## PROBLEM TO WORK ON
Among the lines below, copy exactly those from the one with "Student: How does" through the one with "16, 4: 595949994924767990979640309502993925988040995404805010", counting both ends.
- Opening Delimiter -
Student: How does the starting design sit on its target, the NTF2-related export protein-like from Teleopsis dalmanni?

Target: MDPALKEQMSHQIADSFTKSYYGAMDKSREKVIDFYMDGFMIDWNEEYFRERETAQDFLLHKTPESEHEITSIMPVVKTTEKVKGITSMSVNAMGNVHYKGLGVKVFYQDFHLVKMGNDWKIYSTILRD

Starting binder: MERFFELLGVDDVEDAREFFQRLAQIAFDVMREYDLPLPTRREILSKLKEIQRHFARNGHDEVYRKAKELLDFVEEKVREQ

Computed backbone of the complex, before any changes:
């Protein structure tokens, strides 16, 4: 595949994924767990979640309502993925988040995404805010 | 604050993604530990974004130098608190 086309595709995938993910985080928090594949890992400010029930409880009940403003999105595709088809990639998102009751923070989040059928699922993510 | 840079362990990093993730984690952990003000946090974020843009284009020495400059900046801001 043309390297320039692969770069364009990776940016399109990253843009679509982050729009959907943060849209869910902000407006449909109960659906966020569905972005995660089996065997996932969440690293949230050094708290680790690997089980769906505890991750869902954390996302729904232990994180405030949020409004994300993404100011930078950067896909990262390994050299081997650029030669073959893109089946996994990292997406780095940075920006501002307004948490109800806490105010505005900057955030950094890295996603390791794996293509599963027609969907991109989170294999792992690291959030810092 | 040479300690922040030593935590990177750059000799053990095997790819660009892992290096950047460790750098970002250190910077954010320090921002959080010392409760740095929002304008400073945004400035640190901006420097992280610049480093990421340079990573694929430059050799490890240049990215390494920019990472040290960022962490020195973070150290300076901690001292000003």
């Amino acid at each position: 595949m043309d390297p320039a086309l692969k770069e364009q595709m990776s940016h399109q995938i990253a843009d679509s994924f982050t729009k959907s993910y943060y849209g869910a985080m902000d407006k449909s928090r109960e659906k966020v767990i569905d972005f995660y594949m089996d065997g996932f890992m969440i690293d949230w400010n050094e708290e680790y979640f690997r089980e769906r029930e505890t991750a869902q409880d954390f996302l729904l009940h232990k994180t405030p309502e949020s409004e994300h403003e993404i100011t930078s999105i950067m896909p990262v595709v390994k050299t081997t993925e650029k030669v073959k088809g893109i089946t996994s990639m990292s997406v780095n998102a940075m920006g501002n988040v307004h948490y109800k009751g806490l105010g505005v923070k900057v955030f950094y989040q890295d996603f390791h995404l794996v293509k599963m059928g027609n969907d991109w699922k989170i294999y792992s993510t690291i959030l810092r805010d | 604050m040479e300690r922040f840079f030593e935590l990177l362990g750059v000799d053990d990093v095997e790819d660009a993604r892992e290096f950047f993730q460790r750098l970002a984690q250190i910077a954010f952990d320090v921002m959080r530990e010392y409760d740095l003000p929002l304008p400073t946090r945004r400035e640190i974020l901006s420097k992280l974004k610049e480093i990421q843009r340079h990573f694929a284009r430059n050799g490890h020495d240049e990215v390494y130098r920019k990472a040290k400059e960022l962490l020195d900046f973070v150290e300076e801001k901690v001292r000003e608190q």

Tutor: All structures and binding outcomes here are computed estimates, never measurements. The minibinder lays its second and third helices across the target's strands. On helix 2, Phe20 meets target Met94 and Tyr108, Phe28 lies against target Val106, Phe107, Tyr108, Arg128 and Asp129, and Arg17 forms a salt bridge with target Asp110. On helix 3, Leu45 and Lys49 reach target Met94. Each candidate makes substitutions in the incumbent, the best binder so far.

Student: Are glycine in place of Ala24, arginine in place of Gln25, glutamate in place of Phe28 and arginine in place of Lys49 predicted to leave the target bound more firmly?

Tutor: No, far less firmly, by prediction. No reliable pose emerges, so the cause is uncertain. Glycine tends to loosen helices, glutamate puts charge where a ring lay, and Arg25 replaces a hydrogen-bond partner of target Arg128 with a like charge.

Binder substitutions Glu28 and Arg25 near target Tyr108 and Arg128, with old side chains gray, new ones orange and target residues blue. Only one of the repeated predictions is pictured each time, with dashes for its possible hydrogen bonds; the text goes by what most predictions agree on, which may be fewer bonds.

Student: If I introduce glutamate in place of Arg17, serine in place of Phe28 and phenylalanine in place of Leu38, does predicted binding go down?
- Closing Delimiter -
- Opening Delimiter -
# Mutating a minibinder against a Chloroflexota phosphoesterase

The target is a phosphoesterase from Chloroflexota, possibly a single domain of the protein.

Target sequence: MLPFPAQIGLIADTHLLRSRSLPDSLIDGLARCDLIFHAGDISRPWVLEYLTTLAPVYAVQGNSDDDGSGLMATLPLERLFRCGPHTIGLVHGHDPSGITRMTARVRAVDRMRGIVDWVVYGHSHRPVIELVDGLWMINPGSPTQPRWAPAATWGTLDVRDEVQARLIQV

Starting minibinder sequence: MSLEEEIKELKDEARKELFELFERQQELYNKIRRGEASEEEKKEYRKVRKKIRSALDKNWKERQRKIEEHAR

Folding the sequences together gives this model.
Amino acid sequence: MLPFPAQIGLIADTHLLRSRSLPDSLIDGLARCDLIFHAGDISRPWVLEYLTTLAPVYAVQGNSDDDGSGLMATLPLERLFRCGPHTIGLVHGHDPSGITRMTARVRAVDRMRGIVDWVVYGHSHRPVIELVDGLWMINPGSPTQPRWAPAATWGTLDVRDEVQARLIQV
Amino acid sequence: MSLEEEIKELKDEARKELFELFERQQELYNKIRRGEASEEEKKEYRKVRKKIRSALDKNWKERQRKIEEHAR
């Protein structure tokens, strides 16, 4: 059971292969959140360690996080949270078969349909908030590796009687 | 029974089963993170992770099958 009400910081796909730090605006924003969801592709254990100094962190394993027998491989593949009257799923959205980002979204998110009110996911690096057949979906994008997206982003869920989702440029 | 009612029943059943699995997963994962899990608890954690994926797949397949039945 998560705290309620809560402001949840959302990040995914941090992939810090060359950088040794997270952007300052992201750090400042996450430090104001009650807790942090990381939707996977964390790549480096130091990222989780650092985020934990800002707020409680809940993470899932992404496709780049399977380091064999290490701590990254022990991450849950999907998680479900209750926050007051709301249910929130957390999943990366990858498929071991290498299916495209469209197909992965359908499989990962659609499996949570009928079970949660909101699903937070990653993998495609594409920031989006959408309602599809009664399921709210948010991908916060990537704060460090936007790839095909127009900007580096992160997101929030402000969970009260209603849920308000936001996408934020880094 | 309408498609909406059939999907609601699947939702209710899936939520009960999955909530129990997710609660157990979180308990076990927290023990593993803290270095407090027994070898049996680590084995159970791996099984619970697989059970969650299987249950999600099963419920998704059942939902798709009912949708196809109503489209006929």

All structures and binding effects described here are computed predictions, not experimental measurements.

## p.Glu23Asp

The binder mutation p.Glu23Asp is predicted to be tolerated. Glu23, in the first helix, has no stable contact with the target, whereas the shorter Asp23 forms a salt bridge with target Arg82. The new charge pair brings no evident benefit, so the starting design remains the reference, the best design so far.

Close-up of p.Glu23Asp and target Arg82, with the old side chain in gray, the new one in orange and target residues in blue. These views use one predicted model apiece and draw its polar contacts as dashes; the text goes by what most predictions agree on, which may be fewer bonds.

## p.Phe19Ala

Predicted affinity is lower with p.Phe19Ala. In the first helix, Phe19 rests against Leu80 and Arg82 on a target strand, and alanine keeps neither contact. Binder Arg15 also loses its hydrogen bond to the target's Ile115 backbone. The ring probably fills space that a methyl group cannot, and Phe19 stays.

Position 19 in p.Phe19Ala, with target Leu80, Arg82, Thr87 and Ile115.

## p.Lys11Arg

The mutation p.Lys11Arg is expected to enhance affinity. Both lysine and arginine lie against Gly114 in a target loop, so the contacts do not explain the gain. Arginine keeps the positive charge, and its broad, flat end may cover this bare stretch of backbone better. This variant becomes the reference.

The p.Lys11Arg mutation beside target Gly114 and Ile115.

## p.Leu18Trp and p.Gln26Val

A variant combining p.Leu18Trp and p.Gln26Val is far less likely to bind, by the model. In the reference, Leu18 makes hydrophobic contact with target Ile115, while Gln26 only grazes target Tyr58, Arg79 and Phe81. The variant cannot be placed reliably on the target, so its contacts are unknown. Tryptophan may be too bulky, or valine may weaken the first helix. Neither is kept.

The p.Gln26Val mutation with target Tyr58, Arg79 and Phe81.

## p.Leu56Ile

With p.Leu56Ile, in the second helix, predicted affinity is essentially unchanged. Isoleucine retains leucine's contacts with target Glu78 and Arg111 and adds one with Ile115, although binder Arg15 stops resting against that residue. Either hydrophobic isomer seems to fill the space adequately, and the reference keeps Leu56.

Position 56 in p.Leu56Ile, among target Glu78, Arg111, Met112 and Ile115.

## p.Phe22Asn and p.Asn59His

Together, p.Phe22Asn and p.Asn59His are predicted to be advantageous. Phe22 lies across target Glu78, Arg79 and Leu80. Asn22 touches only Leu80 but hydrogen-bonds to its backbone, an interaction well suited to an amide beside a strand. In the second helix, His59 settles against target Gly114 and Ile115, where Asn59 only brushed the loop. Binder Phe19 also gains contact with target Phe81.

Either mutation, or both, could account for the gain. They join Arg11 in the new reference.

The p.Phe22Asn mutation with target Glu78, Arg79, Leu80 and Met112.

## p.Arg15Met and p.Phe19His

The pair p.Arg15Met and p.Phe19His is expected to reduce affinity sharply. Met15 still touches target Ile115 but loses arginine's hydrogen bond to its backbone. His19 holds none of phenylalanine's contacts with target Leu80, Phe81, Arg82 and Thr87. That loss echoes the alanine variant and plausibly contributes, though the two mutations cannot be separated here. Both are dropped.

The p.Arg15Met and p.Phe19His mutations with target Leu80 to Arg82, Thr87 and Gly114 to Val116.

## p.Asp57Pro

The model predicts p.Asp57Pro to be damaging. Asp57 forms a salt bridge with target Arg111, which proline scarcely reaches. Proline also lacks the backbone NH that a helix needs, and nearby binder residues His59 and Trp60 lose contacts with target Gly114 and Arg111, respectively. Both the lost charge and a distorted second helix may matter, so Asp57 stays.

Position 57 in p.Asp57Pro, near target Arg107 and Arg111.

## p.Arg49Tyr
- Closing Delimiter -
- Opening Delimiter -
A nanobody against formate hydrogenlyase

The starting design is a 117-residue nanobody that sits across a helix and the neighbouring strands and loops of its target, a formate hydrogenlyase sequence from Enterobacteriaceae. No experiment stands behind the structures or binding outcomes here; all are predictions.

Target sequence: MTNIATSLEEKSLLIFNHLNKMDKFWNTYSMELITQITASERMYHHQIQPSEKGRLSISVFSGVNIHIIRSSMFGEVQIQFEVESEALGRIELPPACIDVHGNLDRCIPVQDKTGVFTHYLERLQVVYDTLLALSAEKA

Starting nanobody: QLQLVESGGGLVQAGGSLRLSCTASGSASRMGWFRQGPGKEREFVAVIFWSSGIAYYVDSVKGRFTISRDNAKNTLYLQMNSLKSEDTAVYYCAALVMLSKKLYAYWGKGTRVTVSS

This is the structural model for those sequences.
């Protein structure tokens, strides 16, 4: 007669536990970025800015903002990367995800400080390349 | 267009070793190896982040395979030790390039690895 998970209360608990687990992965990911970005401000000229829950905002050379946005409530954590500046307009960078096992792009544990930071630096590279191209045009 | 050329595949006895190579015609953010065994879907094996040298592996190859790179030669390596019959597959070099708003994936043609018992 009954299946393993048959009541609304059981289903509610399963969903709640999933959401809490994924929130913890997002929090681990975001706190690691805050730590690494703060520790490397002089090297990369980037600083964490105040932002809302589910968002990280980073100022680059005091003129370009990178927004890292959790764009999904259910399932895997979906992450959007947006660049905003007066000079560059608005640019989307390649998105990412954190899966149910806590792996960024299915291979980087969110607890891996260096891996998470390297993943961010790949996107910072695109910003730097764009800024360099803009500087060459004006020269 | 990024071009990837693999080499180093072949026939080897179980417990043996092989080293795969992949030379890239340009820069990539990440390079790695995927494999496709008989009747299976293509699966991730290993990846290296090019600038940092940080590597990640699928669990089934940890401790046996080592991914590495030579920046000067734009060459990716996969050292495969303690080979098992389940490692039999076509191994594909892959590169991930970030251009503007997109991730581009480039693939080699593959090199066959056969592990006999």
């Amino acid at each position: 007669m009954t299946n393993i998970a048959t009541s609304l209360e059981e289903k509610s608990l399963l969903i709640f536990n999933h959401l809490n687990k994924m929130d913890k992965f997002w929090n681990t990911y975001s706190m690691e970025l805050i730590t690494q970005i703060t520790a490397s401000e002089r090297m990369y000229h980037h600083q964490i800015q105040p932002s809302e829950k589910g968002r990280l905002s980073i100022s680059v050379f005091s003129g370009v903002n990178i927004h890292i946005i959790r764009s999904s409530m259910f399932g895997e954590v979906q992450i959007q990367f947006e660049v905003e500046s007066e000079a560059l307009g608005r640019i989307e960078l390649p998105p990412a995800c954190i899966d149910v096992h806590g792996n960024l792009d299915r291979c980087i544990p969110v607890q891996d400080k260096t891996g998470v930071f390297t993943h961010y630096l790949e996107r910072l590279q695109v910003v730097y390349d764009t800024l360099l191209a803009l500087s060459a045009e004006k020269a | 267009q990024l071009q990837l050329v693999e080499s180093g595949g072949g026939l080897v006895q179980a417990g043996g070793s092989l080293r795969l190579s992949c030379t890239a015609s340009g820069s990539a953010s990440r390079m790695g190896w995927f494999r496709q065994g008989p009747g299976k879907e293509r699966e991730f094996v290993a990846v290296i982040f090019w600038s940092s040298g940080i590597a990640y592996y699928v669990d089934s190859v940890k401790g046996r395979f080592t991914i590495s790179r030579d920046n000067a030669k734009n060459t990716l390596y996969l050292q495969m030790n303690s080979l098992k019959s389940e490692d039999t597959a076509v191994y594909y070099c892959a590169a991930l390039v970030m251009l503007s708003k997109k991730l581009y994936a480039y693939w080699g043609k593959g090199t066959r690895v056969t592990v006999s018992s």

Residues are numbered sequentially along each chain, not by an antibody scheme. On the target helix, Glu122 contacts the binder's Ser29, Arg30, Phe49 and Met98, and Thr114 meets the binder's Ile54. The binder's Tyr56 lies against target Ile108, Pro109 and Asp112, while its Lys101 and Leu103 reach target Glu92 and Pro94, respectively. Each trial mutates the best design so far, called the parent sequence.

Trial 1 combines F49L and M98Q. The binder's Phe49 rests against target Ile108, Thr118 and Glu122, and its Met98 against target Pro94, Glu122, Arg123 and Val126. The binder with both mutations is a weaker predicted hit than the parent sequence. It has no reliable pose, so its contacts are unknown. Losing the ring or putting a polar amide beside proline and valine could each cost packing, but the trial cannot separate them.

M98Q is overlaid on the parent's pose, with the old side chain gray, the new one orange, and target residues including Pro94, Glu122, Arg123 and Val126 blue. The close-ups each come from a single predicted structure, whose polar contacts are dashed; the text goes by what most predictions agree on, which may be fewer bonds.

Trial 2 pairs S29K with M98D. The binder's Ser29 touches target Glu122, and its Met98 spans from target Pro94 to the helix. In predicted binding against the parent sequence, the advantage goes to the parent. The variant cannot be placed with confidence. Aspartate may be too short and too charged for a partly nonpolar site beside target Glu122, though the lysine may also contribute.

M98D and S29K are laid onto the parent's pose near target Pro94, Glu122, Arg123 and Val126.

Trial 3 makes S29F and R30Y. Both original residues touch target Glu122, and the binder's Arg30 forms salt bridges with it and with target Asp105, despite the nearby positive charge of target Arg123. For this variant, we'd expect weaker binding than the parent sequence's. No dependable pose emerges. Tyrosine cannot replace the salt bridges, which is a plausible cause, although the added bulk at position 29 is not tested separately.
- Closing Delimiter -
## TASK RESPONSE
Student: How does the starting design sit on its target, the NTF2-related export protein-like from Teleopsis dalmanni?

Target: MDPALKEQMSHQIADSFTKSYYGAMDKSREKVIDFYMDGFMIDWNEEYFRERETAQDFLLHKTPESEHEITSIMPVVKTTEKVKGITSMSVNAMGNVHYKGLGVKVFYQDFHLVKMGNDWKIYSTILRD

Starting binder: MERFFELLGVDDVEDAREFFQRLAQIAFDVMREYDLPLPTRREILSKLKEIQRHFARNGHDEVYRKAKELLDFVEEKVREQ

Computed backbone of the complex, before any changes:
């Protein structure tokens, strides 16, 4: 595949994924767990979640309502993925988040995404805010 | 604050993604530990974004130098608190 086309595709995938993910985080928090594949890992400010029930409880009940403003999105595709088809990639998102009751923070989040059928699922993510 | 840079362990990093993730984690952990003000946090974020843009284009020495400059900046801001 043309390297320039692969770069364009990776940016399109990253843009679509982050729009959907943060849209869910902000407006449909109960659906966020569905972005995660089996065997996932969440690293949230050094708290680790690997089980769906505890991750869902954390996302729904232990994180405030949020409004994300993404100011930078950067896909990262390994050299081997650029030669073959893109089946996994990292997406780095940075920006501002307004948490109800806490105010505005900057955030950094890295996603390791794996293509599963027609969907991109989170294999792992690291959030810092 | 040479300690922040030593935590990177750059000799053990095997790819660009892992290096950047460790750098970002250190910077954010320090921002959080010392409760740095929002304008400073945004400035640190901006420097992280610049480093990421340079990573694929430059050799490890240049990215390494920019990472040290960022962490020195973070150290300076901690001292000003």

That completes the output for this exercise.